Failing to check whether the claim against your client might be covered by insurance can get you in hot water — or at least keep you there, preventing a speedy exit from a malpractice suit, as a Florida lawyer recently learned.

In Pharma Supply, Inc. v. Stein (PACER access ID required), the client alleged it retained the lawyer to “defend its interests” in the underlying suit.  At the time, the client had an active insurance policy that would have provided coverage and a defense in the underlying case.  The lawyer, however, allegedly failed to review the client’s insurance policies, and didn’t place the insurer on notice.  Later, the insurer joined the client’s defense, but refused to reimburse the client for fees and expenses paid before then.  The client subsequently sued the lawyer and his firm in federal district court for professional negligence, among other things.

In their motion to dismiss, the lawyer  and his firm contended that they had been retained solely to defend the client in the underlying case, and that failing to inquire into the client’s insurance coverage did not breach a duty to the client.

The court rejected that argument.  It ruled that the former client’s allegation that it had retained the lawyer and his firm to “defend its interests” was enough to survive a motion to dismiss.  A duty to defend the client’s interests could also encompass developing claims against third parties, such as the insurer, that might owe indemnification to the client, the court said.  Indeed, the court said, opinions from some jurisdictions have suggested that

[I]n certain circumstances a litigation attorney may have a duty to inquire into a client’s own insurance coverage as a way to provide for alternative recovery or soften the impact of the litigation.

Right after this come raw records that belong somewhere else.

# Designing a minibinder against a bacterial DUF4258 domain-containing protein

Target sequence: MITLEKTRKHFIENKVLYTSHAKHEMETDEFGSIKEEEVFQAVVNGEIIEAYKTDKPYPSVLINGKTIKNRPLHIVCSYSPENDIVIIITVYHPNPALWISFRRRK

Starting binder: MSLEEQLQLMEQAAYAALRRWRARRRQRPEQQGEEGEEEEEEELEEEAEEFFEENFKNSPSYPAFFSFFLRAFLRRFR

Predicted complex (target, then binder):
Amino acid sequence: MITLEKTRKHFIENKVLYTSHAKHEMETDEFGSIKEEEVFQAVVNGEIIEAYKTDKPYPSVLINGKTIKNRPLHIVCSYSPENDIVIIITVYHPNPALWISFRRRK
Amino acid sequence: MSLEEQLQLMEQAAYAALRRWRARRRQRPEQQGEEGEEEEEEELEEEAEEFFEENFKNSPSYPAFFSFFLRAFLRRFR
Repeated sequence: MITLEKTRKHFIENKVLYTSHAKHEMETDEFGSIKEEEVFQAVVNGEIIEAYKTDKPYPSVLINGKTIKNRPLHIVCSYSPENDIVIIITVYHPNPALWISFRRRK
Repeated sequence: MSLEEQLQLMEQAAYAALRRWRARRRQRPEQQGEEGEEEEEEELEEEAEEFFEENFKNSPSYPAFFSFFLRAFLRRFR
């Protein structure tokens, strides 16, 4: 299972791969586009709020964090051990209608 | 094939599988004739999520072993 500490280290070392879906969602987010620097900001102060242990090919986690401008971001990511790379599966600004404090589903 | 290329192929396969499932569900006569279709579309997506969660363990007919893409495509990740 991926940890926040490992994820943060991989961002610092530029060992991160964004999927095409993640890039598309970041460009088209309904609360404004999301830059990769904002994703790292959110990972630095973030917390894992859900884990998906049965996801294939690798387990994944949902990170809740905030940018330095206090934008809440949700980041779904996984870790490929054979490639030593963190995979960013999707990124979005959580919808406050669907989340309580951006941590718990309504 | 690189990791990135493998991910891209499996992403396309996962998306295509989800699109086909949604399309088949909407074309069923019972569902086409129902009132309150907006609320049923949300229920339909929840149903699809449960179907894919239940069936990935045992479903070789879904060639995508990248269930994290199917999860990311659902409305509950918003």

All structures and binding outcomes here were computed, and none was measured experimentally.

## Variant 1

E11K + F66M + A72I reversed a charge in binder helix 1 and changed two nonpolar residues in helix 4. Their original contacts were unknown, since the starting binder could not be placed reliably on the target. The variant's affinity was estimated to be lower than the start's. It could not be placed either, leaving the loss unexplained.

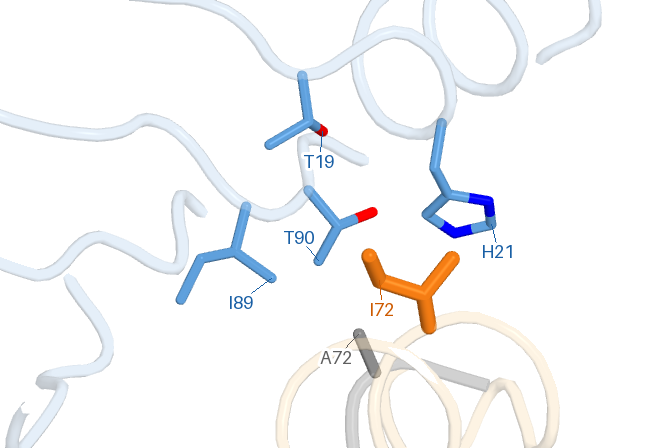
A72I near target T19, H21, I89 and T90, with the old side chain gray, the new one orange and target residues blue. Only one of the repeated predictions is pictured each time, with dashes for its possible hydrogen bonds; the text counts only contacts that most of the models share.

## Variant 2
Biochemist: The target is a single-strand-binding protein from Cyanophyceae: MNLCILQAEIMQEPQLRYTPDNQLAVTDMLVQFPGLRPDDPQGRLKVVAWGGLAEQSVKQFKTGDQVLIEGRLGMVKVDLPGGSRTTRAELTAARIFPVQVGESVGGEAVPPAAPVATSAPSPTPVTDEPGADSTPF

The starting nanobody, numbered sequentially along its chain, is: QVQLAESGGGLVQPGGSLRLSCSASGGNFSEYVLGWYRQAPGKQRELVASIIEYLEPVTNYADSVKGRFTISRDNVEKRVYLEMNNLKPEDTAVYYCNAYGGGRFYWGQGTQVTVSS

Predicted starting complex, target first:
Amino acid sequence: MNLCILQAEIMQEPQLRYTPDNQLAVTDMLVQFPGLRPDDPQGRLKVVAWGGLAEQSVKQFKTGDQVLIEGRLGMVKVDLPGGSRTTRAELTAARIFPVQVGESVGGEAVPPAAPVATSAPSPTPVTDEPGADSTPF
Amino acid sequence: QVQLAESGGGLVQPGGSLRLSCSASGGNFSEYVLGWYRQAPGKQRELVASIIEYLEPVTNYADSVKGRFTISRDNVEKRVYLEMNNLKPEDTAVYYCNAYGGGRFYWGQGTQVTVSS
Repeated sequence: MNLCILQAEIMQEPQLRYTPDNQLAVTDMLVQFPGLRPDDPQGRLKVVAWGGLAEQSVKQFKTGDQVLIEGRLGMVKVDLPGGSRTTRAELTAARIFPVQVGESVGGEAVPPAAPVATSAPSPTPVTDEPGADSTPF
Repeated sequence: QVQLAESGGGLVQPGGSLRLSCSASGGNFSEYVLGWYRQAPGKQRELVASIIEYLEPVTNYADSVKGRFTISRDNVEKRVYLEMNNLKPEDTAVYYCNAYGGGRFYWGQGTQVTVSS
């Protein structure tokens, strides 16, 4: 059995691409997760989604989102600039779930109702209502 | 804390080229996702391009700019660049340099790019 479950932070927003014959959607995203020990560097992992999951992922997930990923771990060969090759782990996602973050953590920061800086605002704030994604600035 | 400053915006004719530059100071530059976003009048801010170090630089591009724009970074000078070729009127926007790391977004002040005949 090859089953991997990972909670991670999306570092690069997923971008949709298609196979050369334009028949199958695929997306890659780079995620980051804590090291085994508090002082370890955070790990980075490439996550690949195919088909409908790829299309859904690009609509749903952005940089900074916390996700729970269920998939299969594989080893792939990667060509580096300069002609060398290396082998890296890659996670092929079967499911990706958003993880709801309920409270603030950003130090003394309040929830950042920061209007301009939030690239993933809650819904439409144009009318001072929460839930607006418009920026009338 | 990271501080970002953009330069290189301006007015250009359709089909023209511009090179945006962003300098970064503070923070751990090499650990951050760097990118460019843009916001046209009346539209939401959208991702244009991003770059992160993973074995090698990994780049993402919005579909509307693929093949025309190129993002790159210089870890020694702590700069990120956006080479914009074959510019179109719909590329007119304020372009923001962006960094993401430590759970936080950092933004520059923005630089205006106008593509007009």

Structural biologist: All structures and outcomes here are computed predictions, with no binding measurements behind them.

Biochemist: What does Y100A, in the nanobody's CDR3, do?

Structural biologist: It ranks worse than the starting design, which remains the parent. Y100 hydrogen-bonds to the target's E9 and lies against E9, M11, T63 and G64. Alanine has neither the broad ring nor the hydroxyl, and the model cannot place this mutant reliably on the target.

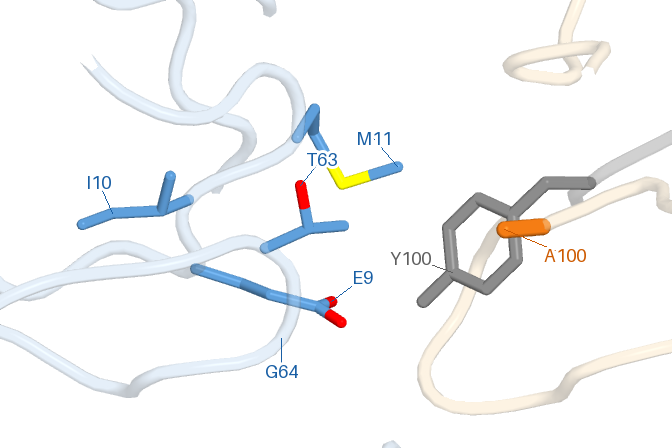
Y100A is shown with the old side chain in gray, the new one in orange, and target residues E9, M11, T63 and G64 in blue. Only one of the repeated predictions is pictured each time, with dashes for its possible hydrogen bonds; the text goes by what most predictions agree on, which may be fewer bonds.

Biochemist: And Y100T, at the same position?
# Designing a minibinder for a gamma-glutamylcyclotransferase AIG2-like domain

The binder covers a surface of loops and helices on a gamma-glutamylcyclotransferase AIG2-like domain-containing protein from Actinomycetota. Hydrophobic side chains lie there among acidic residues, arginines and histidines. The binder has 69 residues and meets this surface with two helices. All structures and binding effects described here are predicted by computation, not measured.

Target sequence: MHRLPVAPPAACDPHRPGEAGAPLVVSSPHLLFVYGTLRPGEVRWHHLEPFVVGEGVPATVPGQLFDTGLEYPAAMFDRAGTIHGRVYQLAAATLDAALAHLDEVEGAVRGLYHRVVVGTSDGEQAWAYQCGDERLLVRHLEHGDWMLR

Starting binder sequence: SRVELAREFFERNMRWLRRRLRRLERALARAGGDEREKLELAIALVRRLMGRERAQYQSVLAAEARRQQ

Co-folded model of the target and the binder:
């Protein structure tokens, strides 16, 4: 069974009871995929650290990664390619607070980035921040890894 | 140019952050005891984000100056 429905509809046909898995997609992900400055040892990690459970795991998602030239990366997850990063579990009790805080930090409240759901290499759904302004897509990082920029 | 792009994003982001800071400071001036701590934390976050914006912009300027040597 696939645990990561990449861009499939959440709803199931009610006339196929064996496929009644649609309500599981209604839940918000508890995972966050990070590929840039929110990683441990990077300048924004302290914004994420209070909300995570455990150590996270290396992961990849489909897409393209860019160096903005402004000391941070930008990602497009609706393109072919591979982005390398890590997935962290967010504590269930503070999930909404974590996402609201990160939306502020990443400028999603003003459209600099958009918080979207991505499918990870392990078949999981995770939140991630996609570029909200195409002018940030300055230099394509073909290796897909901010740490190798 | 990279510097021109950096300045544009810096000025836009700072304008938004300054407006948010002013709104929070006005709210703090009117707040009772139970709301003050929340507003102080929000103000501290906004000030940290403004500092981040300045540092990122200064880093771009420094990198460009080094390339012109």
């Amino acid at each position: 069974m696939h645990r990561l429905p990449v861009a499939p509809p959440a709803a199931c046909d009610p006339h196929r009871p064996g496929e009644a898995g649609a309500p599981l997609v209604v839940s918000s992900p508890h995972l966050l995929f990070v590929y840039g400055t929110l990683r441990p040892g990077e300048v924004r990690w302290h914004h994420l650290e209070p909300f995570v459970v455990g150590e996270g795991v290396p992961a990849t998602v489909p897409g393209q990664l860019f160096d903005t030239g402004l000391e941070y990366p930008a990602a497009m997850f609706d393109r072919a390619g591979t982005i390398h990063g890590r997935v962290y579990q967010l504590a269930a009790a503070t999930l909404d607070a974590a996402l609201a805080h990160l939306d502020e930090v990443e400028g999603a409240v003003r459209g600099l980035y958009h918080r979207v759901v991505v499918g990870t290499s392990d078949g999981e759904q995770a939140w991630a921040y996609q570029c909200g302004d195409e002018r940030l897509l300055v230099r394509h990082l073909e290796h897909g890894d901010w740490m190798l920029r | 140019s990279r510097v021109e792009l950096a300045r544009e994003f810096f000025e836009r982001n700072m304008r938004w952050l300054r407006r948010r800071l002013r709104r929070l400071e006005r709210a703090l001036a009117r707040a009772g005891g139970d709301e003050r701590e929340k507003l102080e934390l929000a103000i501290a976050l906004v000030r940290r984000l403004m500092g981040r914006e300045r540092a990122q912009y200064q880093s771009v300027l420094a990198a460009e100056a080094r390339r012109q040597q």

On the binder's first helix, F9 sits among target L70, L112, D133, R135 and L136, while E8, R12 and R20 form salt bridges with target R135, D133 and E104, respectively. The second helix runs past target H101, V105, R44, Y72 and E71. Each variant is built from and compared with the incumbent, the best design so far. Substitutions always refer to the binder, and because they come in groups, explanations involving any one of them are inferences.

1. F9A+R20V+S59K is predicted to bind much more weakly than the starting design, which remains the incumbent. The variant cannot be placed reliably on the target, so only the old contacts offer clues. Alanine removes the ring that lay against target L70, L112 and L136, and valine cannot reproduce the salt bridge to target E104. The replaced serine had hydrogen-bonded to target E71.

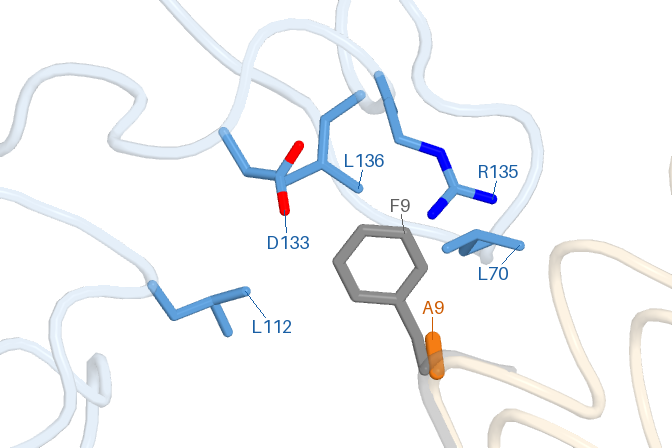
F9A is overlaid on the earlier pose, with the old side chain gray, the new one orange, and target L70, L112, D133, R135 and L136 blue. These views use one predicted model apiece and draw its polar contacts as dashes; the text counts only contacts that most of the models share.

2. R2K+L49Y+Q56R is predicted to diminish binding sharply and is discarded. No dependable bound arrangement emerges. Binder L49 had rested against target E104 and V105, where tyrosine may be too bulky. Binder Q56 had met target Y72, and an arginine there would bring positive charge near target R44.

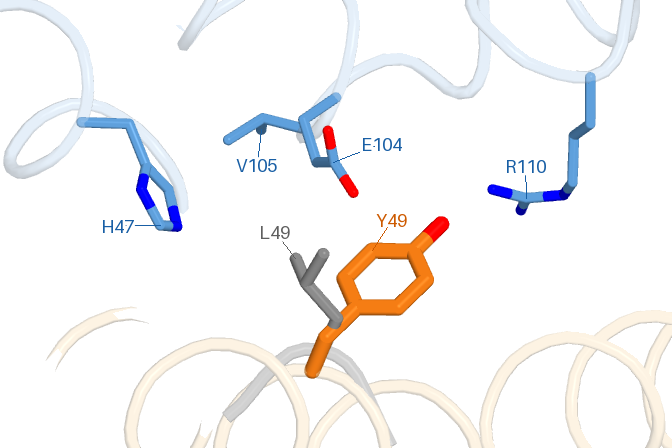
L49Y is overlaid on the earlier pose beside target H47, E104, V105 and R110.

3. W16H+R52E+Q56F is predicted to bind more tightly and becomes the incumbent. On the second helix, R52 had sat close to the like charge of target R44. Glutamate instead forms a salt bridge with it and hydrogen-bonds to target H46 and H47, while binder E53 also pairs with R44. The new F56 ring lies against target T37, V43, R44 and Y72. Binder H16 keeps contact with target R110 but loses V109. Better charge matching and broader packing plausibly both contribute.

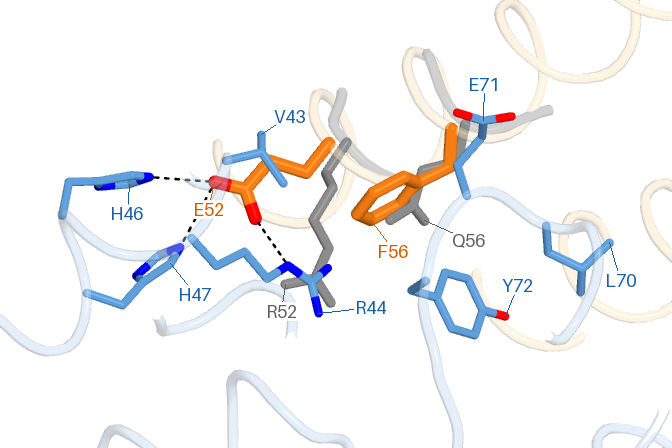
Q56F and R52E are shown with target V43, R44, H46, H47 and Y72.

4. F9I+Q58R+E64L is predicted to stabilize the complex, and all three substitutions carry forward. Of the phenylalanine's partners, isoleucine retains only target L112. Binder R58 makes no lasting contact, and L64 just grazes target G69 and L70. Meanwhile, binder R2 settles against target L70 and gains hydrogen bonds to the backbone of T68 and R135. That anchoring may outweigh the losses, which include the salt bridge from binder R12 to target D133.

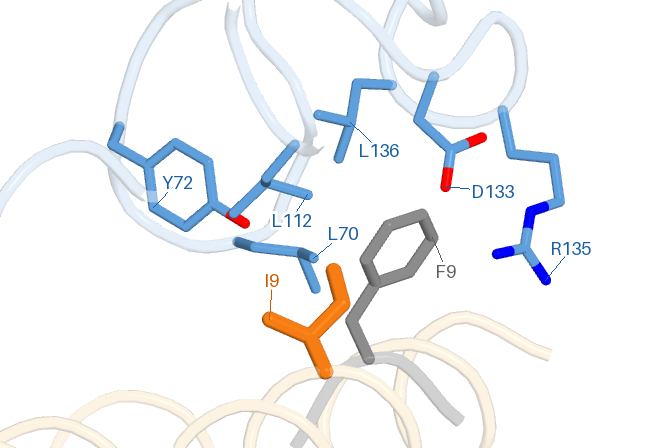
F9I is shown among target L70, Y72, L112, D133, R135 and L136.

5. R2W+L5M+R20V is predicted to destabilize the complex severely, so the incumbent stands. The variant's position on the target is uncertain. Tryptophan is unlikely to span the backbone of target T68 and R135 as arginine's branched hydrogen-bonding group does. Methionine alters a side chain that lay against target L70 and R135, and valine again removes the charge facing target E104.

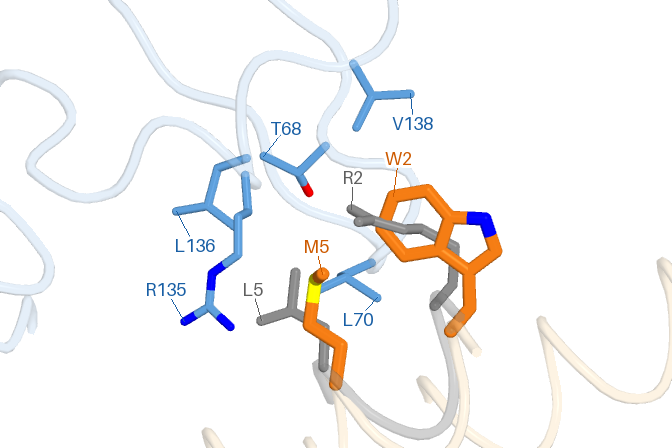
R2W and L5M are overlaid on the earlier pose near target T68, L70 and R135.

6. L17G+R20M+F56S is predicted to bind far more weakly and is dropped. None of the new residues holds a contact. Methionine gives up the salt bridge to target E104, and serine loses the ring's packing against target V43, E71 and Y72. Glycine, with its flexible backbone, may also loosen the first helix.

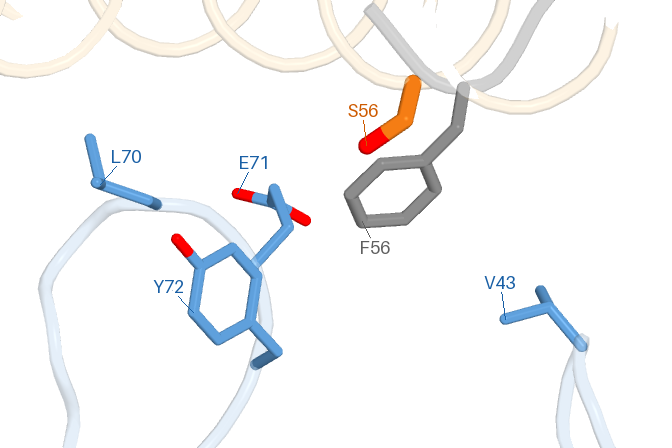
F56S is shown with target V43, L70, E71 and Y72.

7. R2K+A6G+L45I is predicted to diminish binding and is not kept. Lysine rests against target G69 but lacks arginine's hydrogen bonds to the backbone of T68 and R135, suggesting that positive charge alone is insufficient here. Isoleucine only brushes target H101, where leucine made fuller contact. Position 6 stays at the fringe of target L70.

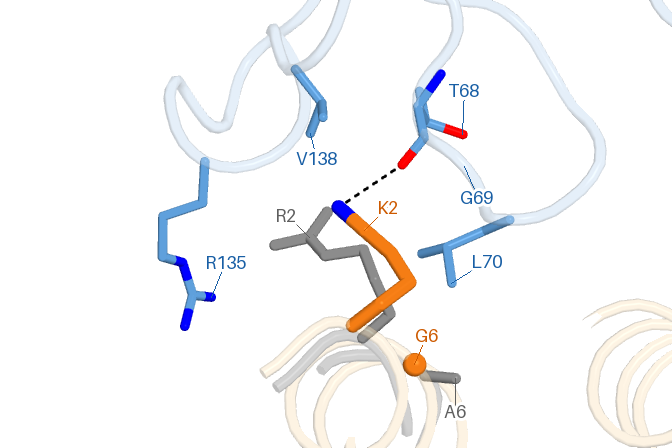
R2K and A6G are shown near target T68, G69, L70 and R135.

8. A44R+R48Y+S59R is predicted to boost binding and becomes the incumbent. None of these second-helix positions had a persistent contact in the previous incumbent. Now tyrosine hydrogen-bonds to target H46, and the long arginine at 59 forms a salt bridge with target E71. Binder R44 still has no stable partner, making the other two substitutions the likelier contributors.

Cases decided in California, Georgia and Alaska for example, point to such a duty, as does a recent New York Appellate Division case.  (In a different case in 2000, however, the New York Supreme Court held that a lawyer did not have a duty to advise the clients about a “novel and questionable theory pertaining to their  insurance coverage.”)

The defendants in the Pharma Supply case have moved for reconsideration of the court’s ruling denying their motion to dismiss; that motion, converted by the court to a motion for summary judgment, remains pending.

One way to address the issue of client insurance is to raise it in your engagement letter.  Asking the client in writing to inform you if there might be insurance that would cover the claim can help identify and resolve any concerns at the front end of a matter.